Alternatively, the earthquake connected to Jonathan Apphus has been dated to c. 142 BC, 8 years following the death of Demetrius I Soter (reigned 161–150 BC). Whether the earthquake who affected Antioch was the same one which affected Chalcis is unclear.

==Modern explanations==
The textual evidence for the earthquake is uneven, and the compilers of the Scholia to Megillat Taanit may have misunderstood the true nature of the 17th Adar events. If the earthquake affected the Holy Land, it is unclear why the Jews would consider the event a "joyous day". It would be more likely seen as a day of mourning and fasting. If the earthquake instead affected a distant region of Syria and did not harm the "oppressed Jewish communities" of Syria, it would be more likely to be seen as a divine event by the Jews.
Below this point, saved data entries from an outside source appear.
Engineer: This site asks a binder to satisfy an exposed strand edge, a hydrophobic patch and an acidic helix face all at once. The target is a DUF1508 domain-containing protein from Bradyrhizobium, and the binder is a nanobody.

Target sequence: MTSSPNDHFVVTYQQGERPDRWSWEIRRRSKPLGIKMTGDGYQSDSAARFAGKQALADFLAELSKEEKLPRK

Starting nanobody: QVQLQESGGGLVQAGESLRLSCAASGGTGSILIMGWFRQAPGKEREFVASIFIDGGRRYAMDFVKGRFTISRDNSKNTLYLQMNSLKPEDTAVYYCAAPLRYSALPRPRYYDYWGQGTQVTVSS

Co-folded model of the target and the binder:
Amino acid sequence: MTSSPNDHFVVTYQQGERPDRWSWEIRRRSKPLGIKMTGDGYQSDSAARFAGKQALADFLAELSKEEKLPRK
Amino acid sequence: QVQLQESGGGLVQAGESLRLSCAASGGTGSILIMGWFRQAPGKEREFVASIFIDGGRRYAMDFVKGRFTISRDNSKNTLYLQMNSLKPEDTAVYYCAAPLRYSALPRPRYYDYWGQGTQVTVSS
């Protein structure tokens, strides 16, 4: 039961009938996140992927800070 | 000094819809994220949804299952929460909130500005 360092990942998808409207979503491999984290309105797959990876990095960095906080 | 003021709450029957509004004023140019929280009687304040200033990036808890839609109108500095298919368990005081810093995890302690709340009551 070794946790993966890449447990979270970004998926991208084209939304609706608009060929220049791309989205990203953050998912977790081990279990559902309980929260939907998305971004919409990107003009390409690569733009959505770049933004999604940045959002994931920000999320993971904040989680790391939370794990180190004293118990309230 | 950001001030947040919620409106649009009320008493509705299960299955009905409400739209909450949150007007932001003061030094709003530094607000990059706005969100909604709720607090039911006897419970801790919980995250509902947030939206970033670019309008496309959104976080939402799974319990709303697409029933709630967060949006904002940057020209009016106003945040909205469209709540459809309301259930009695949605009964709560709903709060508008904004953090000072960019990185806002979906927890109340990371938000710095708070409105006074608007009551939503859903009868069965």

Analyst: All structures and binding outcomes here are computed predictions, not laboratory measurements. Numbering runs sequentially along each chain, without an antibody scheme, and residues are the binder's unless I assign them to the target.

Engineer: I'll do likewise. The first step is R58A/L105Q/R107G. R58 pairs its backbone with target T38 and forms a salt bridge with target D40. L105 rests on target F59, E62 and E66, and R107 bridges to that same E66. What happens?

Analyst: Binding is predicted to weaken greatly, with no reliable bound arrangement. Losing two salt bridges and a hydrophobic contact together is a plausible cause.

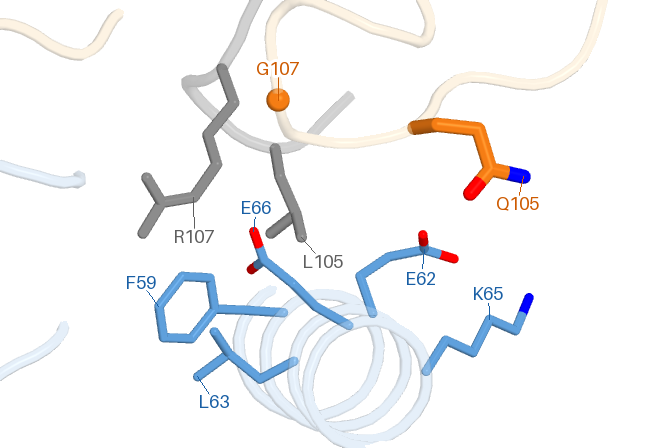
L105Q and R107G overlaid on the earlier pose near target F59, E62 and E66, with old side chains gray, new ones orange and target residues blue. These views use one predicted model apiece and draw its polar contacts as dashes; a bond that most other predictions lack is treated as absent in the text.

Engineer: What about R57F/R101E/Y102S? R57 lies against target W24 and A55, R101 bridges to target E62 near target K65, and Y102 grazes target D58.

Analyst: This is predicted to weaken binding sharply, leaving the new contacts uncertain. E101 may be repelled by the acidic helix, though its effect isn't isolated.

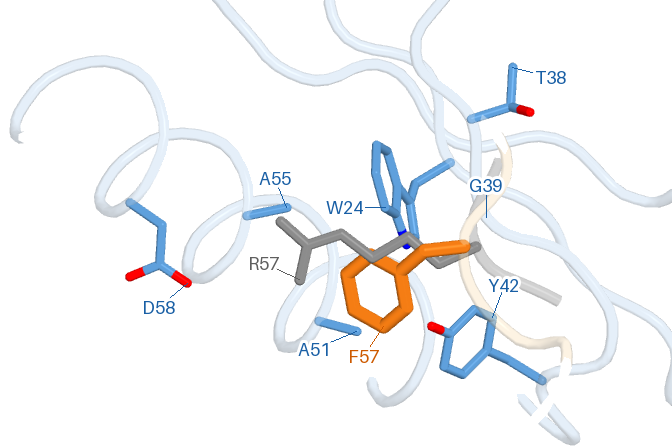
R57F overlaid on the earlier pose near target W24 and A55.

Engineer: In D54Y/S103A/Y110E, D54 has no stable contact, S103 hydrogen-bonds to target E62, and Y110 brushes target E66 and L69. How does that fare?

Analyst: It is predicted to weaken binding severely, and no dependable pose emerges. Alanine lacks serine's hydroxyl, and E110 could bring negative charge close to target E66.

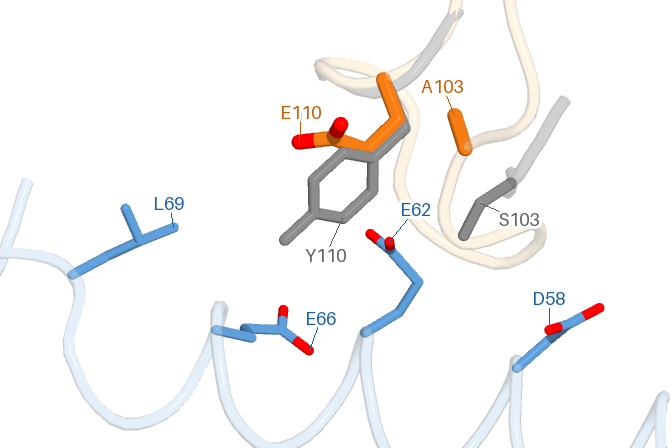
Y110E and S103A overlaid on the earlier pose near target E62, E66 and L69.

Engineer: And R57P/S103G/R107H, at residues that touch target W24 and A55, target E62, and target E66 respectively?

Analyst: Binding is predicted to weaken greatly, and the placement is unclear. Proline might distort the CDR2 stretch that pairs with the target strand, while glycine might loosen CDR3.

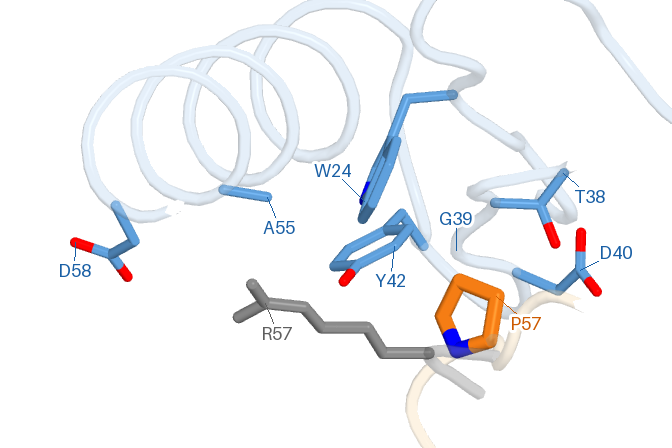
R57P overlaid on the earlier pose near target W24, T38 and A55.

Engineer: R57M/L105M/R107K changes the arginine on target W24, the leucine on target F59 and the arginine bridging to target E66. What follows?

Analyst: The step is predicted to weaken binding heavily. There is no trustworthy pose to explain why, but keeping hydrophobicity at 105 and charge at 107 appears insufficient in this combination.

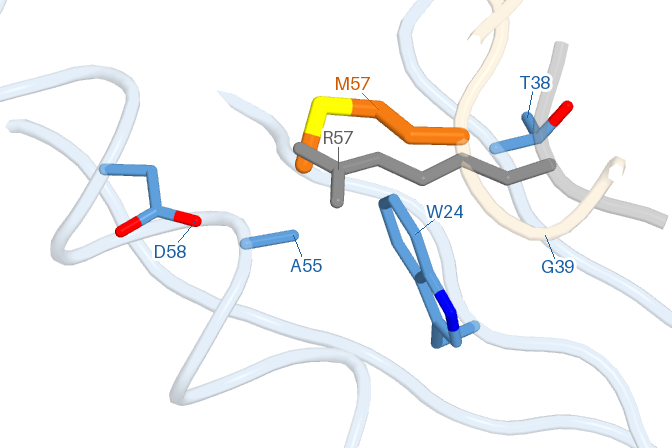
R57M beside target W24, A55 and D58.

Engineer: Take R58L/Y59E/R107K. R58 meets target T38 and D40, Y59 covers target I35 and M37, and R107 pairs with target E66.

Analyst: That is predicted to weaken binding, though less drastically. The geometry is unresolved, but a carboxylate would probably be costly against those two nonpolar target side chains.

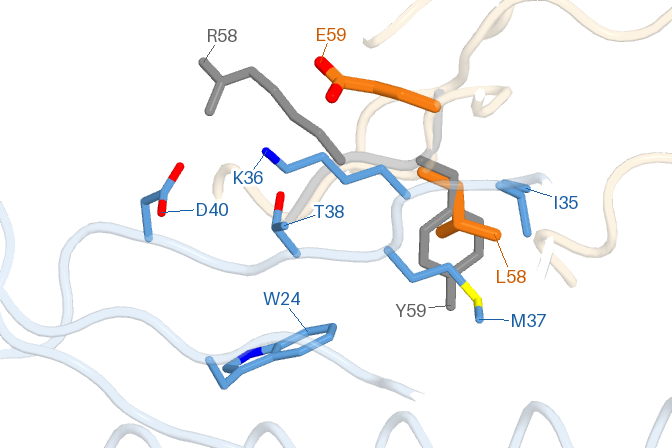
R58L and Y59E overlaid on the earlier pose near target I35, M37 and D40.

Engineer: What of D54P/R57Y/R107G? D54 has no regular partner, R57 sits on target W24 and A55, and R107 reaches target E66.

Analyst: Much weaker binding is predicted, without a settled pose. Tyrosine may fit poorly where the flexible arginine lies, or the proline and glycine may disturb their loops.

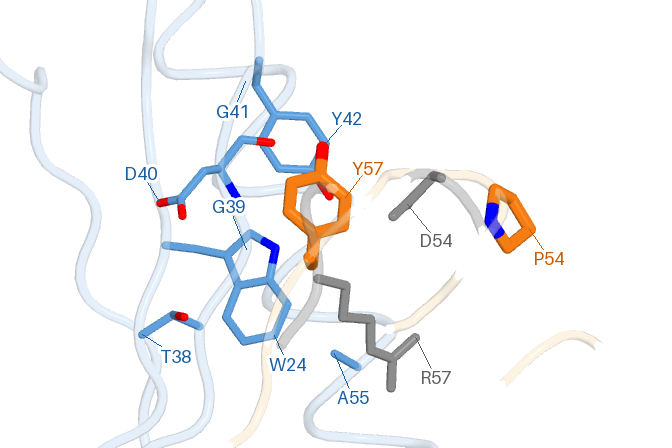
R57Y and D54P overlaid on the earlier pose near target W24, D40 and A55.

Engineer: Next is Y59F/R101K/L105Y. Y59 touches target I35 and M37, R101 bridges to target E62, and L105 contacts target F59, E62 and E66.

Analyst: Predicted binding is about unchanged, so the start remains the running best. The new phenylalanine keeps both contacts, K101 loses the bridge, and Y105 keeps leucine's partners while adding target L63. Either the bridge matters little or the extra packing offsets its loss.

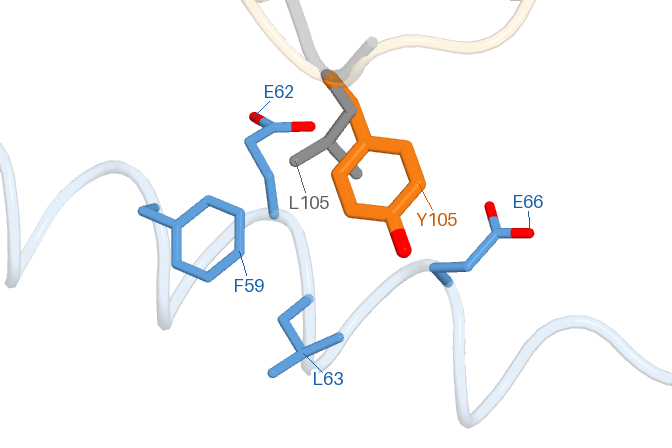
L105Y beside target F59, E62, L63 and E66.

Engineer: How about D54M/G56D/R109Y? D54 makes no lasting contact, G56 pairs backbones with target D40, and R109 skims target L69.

On whether the earthquake took place during the reign of Jonathan Apphus or that of Alexander Jannaeus, there seem to be more primary sources favoring the earlier date rather than the later one. No evidence has been found that the earthquake affected Egypt, which was located 750 km away from Apamea. The reported tidal wave between Tyre and Ptolemais took place 75 km away from Chalcis sub Libanum. The earthquake and submergence of Sidon took place nearby, and the earthquake of Antioch took place 250 km away. All three events can be safely dated to the 2nd century BC, probably during Jonathan's reign.

There are insufficient evidence to attribute all reported events to a single earthquake, rather than an entire series on seismic events. However, the paleoseismic study of the Serghaya fault, suggested that only one seismic event took place there between 170 BC and 20 AD.